» **Records for this task**
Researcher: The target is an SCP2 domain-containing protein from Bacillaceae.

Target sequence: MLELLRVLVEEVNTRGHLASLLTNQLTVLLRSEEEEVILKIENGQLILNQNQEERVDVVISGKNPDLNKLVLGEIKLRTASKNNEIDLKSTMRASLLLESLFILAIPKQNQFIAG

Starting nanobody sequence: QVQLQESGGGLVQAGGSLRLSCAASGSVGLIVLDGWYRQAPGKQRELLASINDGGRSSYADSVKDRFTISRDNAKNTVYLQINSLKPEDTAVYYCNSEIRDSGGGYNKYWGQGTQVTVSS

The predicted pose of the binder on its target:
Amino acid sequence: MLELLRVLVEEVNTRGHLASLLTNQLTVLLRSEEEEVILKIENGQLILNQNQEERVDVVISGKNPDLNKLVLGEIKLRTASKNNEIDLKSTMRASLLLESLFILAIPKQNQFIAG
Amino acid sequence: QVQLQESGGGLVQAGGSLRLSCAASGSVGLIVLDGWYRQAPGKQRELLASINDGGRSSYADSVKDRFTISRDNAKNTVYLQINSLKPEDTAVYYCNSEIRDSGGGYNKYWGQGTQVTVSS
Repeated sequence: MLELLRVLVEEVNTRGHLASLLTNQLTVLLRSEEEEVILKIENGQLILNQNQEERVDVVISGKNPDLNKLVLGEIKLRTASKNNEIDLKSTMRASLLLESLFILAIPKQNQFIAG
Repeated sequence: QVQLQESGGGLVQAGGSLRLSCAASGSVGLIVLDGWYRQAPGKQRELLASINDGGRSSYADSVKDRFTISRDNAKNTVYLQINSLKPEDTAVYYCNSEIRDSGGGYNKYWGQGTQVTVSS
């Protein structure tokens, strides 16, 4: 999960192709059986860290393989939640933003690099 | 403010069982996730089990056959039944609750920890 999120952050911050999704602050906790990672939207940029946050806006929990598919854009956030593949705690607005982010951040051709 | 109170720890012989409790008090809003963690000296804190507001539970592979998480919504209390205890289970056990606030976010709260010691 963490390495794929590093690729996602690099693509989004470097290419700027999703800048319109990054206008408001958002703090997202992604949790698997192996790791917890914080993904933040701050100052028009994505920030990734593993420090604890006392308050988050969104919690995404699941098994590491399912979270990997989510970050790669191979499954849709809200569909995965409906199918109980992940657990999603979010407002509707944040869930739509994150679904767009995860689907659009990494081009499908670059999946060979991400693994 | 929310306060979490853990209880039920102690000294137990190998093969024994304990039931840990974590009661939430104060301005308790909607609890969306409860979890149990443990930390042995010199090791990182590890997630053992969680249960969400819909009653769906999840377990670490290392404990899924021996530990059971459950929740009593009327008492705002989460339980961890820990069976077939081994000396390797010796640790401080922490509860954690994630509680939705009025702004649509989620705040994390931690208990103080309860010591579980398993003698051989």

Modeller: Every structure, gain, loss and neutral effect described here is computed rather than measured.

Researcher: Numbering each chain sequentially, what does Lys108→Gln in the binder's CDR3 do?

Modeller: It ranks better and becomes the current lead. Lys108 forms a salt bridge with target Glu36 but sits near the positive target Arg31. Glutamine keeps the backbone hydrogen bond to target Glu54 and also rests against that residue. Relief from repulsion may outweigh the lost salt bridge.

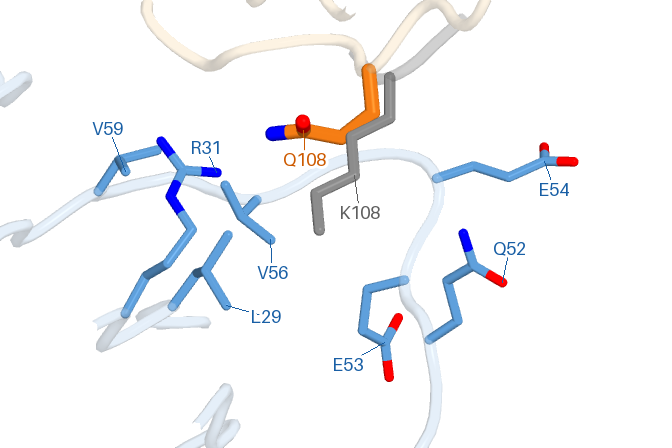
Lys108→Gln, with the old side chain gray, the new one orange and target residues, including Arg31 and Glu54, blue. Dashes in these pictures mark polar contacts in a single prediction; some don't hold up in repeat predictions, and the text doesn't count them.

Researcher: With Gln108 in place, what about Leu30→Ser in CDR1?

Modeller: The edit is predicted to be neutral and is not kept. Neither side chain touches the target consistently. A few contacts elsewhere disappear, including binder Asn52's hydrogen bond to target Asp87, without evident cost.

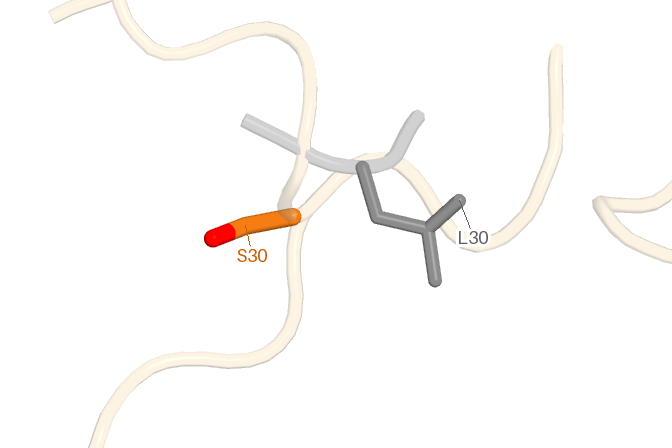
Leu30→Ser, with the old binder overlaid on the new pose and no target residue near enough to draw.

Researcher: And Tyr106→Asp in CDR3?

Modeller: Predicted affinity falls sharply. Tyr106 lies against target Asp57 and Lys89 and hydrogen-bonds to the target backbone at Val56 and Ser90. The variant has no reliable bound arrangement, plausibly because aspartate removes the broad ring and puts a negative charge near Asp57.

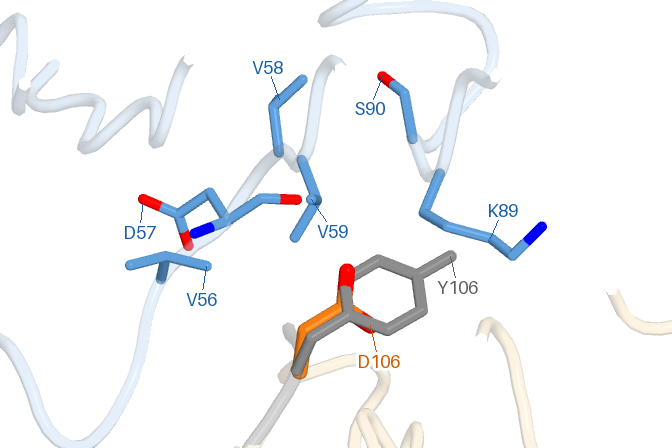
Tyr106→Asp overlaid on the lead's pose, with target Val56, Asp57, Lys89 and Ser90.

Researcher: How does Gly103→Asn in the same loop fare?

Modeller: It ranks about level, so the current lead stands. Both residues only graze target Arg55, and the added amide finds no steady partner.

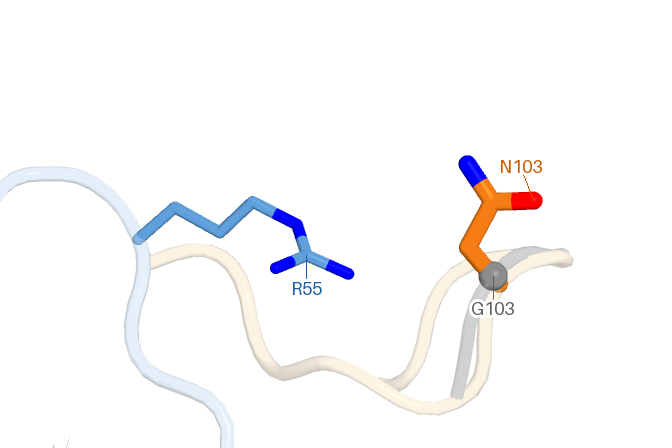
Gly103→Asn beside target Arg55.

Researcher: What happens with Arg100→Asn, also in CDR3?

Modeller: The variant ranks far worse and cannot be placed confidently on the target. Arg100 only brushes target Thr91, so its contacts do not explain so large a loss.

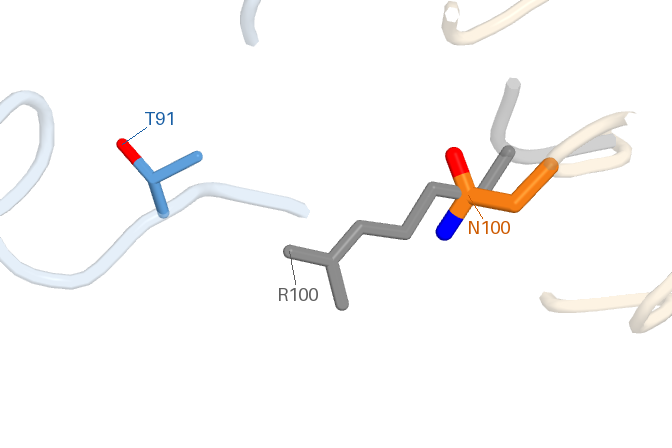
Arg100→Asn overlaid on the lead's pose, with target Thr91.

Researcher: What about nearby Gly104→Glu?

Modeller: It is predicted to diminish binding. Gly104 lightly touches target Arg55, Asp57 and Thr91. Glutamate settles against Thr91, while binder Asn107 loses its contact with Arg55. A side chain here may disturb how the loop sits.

» **Task**
Extract, verbatim, the lines from the one containing "Arg100→Asn overlaid on" through the last line of the listing above.

» **Result for this task**
Arg100→Asn overlaid on the lead's pose, with target Thr91.

Researcher: What about nearby Gly104→Glu?

Modeller: It is predicted to diminish binding. Gly104 lightly touches target Arg55, Asp57 and Thr91. Glutamate settles against Thr91, while binder Asn107 loses its contact with Arg55. A side chain here may disturb how the loop sits.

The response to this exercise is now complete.